Instructions to follow
Look below for the line with "Client: In CDR3, L98" and the line with "Client: Return to". Copy exactly those two lines and every line between, but not the pictures.

Provided records
--------------------------------

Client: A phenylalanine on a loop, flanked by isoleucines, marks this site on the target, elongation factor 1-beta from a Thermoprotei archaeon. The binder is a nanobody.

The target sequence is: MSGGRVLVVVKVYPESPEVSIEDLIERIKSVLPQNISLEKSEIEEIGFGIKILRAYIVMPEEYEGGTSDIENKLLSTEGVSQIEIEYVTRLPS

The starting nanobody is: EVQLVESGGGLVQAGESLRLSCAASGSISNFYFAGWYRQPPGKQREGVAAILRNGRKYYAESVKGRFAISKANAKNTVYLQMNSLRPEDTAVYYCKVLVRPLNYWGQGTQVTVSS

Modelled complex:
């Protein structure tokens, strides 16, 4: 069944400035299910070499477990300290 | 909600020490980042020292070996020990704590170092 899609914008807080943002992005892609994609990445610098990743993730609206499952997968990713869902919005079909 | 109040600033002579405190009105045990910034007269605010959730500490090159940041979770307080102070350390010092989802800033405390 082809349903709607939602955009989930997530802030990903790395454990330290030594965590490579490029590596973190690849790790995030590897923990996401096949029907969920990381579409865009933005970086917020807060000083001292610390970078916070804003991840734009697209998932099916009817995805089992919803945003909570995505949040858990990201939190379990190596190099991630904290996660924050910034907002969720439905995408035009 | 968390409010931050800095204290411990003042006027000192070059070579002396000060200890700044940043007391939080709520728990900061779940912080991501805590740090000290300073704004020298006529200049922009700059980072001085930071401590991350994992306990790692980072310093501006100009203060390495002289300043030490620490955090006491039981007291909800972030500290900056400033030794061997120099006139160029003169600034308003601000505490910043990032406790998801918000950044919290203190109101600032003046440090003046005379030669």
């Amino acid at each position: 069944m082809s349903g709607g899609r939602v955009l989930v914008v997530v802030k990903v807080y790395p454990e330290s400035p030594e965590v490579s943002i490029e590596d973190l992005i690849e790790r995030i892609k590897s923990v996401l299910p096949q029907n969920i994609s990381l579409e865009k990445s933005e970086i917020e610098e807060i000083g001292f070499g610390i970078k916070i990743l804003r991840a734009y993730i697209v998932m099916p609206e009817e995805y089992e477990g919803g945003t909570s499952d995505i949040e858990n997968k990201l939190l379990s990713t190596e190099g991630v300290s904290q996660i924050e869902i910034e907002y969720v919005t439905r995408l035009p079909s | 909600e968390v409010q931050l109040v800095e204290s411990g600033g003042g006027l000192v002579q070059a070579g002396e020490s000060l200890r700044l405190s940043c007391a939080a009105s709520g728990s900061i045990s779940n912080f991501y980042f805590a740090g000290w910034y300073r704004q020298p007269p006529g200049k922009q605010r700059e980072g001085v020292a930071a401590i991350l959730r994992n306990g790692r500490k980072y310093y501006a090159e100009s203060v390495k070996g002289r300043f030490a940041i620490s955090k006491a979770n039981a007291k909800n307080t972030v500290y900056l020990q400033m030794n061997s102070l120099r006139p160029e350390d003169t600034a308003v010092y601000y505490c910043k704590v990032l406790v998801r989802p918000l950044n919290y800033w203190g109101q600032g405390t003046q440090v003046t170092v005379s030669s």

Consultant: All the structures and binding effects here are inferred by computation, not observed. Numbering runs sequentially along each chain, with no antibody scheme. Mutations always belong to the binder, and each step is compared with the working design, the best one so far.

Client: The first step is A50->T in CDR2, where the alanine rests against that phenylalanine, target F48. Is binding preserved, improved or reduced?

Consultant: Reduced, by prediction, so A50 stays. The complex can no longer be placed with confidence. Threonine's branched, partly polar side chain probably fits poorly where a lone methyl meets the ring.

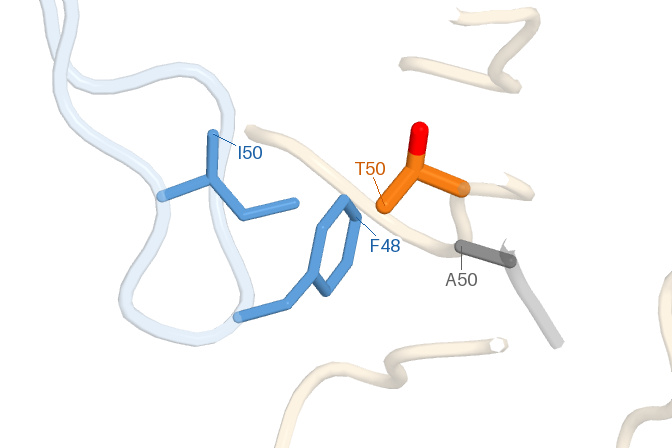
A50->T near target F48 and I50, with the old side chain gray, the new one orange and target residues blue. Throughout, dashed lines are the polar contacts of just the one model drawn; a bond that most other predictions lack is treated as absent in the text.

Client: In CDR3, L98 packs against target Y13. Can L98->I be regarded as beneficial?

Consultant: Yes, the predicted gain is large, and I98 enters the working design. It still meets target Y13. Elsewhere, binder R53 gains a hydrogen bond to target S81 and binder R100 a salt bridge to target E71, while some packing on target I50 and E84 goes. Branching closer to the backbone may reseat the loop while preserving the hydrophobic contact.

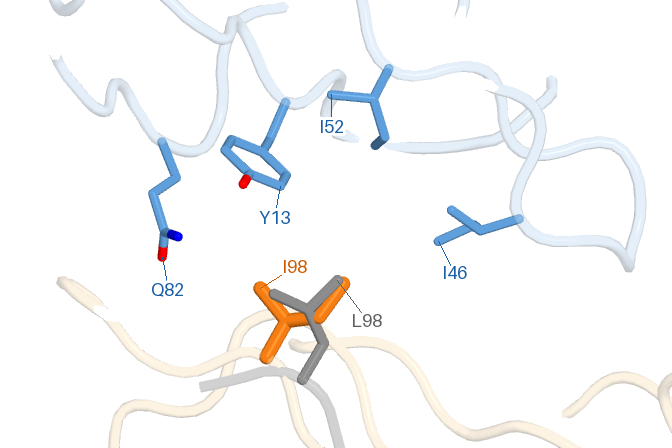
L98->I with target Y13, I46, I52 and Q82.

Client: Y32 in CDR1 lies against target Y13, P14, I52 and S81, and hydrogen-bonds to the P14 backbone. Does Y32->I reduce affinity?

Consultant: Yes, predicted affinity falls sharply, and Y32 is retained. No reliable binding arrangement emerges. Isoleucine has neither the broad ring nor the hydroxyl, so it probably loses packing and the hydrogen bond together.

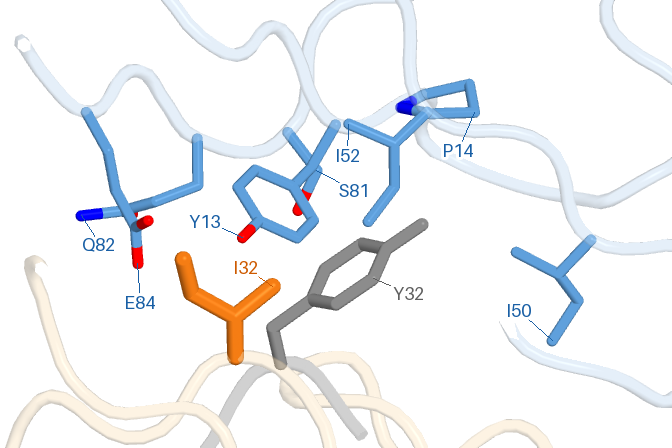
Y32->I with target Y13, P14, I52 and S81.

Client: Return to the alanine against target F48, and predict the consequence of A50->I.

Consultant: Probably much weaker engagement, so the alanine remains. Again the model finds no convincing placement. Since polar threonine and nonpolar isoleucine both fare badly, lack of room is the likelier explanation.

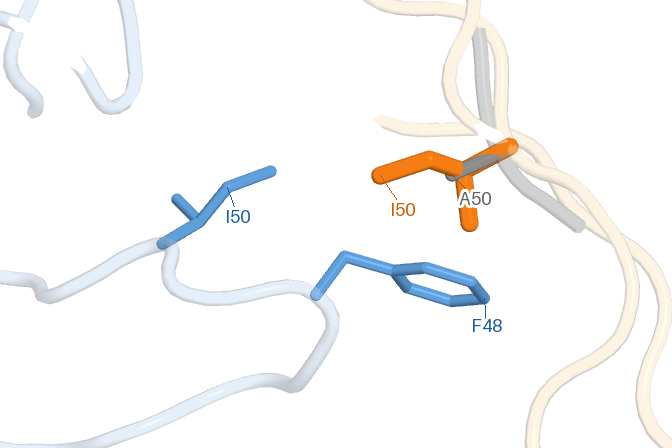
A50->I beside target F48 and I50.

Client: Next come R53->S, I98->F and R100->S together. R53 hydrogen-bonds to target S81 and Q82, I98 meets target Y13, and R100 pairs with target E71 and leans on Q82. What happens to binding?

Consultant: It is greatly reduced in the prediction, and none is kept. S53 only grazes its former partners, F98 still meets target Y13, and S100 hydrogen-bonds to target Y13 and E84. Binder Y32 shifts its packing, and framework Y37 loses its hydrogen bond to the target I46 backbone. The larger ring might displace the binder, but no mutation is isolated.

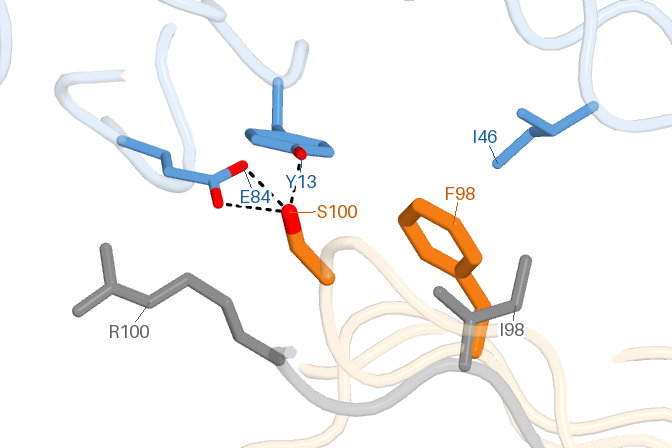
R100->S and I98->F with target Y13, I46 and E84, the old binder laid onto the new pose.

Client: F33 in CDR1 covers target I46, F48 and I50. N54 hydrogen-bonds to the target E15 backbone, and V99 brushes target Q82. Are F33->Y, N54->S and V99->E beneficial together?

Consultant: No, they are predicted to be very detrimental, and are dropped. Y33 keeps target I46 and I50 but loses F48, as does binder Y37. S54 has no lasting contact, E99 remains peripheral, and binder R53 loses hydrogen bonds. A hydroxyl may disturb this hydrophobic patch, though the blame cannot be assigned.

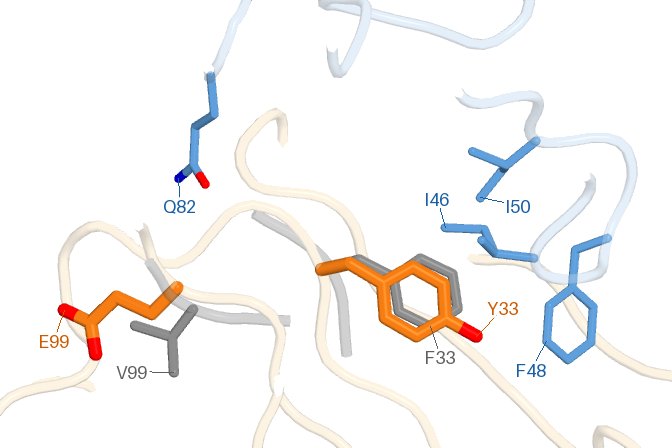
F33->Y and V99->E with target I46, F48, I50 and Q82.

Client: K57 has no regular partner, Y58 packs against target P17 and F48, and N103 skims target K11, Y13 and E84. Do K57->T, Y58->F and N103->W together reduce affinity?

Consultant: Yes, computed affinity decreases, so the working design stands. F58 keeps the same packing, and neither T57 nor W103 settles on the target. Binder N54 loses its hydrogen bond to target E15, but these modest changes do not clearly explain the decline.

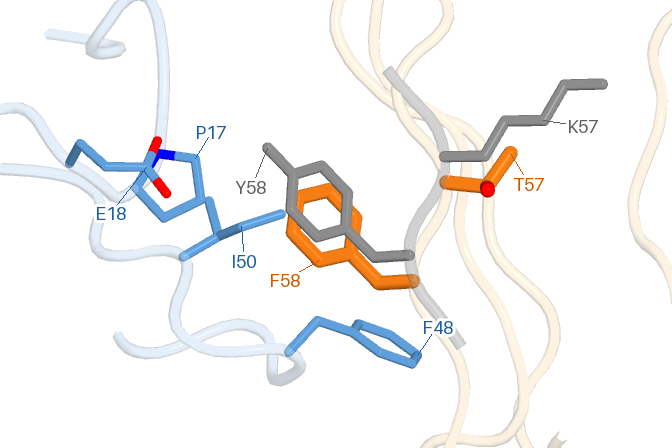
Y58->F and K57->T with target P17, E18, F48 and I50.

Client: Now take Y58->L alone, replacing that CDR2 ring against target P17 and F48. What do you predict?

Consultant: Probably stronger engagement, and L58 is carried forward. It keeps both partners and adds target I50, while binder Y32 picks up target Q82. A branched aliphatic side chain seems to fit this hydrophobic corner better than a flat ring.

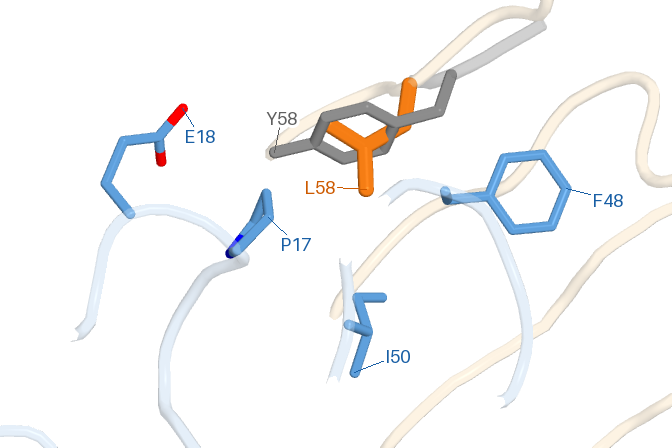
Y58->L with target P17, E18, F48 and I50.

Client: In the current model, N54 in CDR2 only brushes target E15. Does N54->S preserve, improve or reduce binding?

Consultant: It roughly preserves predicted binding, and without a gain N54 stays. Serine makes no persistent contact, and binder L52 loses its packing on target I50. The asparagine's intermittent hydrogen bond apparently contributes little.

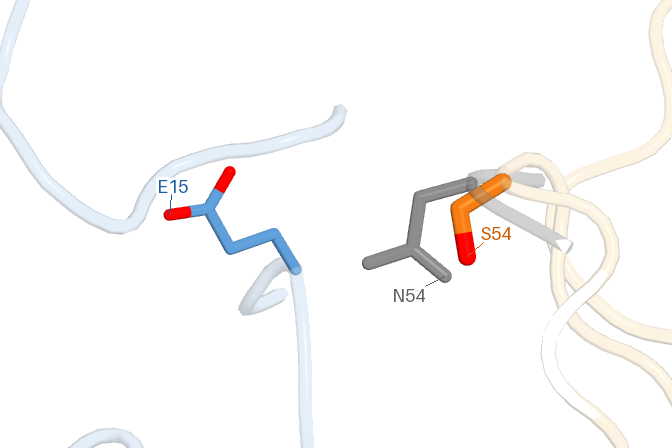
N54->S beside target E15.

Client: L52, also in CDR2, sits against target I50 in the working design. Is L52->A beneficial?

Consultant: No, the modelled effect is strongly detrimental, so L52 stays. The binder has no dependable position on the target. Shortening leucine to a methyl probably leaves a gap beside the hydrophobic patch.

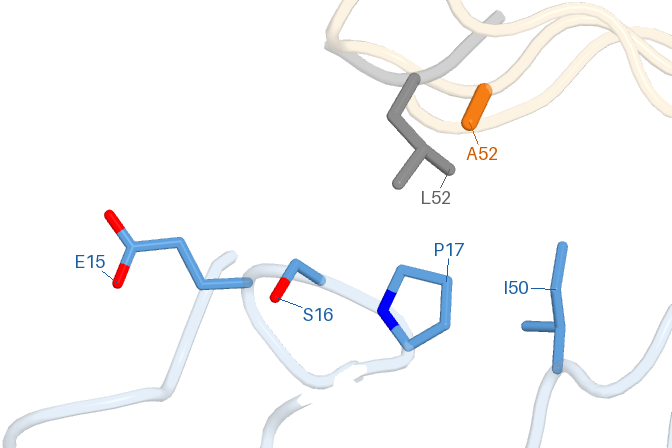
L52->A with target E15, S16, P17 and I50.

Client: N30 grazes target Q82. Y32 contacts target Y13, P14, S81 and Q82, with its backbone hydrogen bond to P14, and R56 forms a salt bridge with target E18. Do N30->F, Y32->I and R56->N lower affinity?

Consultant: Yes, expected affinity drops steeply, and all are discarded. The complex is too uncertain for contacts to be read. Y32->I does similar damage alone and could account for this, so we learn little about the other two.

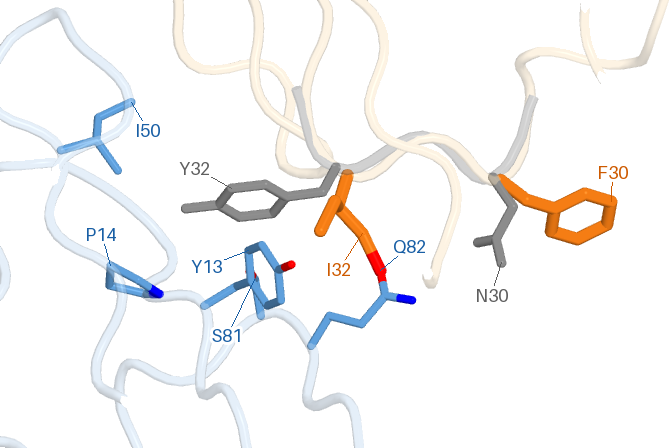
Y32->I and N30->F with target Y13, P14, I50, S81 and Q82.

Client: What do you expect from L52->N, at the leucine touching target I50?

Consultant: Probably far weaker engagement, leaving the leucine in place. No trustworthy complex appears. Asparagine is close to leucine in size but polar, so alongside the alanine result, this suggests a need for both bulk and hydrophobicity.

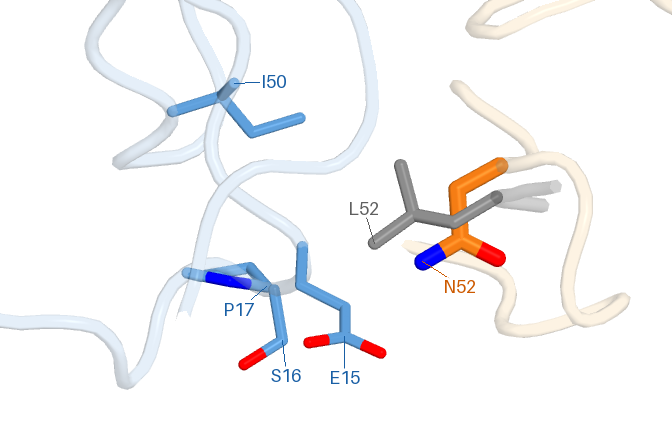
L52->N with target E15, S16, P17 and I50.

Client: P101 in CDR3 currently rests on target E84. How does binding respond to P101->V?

--------------------------------

Result of the exercise
Client: In CDR3, L98 packs against target Y13. Can L98->I be regarded as beneficial?

Consultant: Yes, the predicted gain is large, and I98 enters the working design. It still meets target Y13. Elsewhere, binder R53 gains a hydrogen bond to target S81 and binder R100 a salt bridge to target E71, while some packing on target I50 and E84 goes. Branching closer to the backbone may reseat the loop while preserving the hydrophobic contact.

L98->I with target Y13, I46, I52 and Q82.

Client: Y32 in CDR1 lies against target Y13, P14, I52 and S81, and hydrogen-bonds to the P14 backbone. Does Y32->I reduce affinity?

Consultant: Yes, predicted affinity falls sharply, and Y32 is retained. No reliable binding arrangement emerges. Isoleucine has neither the broad ring nor the hydroxyl, so it probably loses packing and the hydrogen bond together.

Y32->I with target Y13, P14, I52 and S81.

Client: Return to the alanine against target F48, and predict the consequence of A50->I.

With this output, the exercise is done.